Figure 4. Brain-specific Atm mRNA found in both Atm^tm1Awb and Atm^tm1Bal mice.

A) RT-PCR reveals alternative message forms in Atm^tm1Awb and Atm^tm1Bal mouse brain. RNA was extracted from wild type and Atm^tm1Awb and Atm^tm1Bal tissues as indicated, reverse transcribed and amplified by primers located in the exons indicated at the left. 36B4 mRNA was used as a control. The red arrow indicates that the brain Atm^tm1Awb message is reduced in size, relative to wild type in the region between exons 34 and 41; the purple arrow indicates that the Atm^tm1Bal message is also reduced in size, relative to wild type in the region between exons 55 and 61.
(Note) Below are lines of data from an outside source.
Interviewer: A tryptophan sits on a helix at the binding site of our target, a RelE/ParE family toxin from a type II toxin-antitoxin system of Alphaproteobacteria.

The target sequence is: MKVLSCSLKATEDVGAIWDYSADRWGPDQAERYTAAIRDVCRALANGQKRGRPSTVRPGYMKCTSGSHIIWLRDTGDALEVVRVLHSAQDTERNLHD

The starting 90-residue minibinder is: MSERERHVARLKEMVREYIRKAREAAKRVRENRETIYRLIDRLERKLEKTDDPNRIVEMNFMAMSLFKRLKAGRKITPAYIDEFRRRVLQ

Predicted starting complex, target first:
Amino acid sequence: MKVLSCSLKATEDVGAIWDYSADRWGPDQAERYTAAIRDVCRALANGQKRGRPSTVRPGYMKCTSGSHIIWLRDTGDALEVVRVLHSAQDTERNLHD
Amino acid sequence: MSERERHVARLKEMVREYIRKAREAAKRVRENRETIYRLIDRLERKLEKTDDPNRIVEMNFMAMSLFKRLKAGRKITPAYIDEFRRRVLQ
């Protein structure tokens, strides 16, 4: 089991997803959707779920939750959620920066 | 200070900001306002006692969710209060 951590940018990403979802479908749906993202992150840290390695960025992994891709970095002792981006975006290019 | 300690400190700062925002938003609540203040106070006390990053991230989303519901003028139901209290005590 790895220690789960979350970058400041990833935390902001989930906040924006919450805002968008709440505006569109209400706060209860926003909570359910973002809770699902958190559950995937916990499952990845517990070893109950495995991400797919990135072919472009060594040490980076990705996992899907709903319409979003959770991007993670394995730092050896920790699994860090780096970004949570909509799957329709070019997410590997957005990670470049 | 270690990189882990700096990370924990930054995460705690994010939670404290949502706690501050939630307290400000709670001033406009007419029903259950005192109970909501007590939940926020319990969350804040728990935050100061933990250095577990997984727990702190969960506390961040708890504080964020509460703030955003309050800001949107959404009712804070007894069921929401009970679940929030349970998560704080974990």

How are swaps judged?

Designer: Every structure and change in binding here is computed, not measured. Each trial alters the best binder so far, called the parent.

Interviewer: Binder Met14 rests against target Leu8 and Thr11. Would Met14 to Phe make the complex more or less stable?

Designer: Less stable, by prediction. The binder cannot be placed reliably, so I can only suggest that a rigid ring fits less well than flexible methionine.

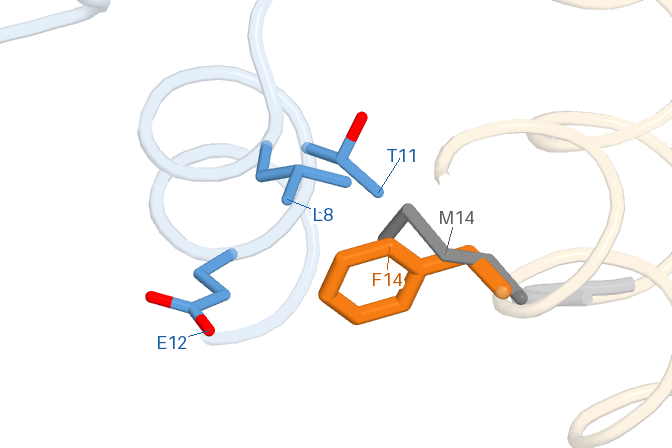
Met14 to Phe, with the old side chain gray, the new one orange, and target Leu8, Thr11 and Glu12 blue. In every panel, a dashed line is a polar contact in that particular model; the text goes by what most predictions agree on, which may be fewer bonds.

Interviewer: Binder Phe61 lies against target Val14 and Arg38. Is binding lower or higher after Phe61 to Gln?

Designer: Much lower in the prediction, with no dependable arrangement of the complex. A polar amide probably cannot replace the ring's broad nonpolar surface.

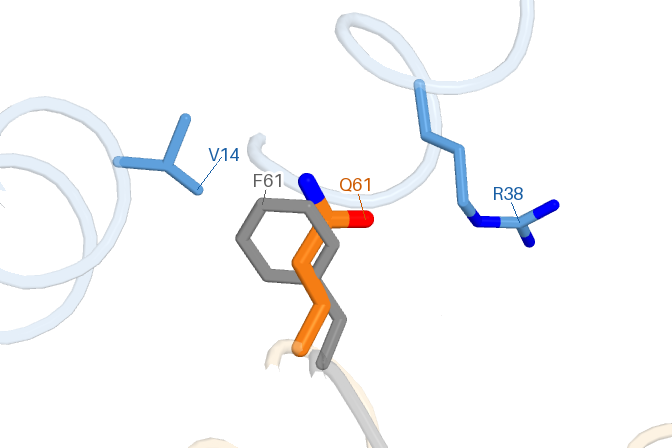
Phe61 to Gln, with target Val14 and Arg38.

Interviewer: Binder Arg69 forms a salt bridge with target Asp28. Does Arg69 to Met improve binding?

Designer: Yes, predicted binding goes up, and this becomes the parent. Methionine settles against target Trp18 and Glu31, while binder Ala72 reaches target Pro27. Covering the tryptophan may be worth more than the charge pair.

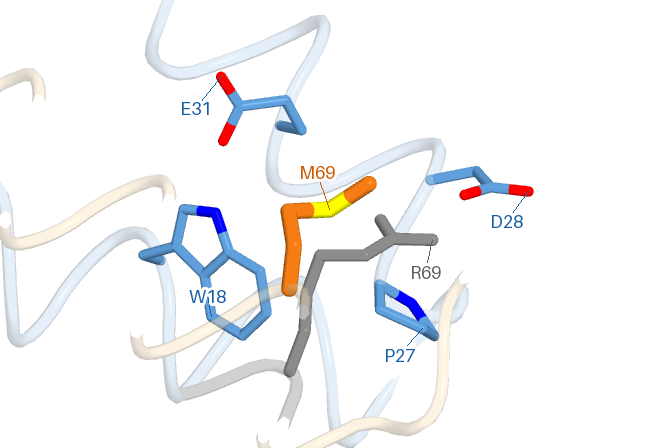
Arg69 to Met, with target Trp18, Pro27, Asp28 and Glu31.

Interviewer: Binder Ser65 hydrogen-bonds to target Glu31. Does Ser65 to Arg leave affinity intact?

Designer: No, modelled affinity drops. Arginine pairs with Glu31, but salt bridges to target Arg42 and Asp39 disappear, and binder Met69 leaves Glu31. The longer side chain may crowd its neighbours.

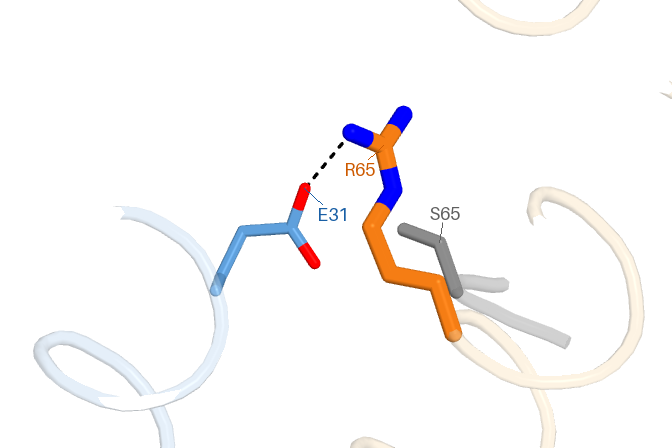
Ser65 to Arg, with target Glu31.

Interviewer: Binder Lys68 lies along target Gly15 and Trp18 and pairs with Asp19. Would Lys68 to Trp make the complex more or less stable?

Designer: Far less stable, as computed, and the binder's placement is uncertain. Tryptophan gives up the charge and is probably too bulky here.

B) Based on DNA sequencing, the predicted protein sequence of the RT-PCR products is shown. The portion of the wild type message that is deleted in the Atm^tm1Awb message is shown in green; the 5 amino acids added to the Atm^tm1Awb message are shown in red. The grayed amino acid sequence to the right shows the common continuation of both mutant and wild type message through the codon for the autophosphorylated serine 1987 (magenta) and beyond.

C) Images of GFP fusions with short ATM peptides encoded by the PCR amplified product of exons 34 through 41 of mouse ATM cDNA. Wild type and Atm^tm1Awb GFP-fusion peptides distribute primarily to the cytoplasm of transfected N2a cells (2^nd and 3^rd rows), compared with a GFP-only construct (top row). In each experiment mCherry was co-transfected to identify all transfected cells.

D) Western blots of cell lysates from N2a cells transfected with GFP, and the GFP fusion peptides described in C. Blots were probed with GFP antibody.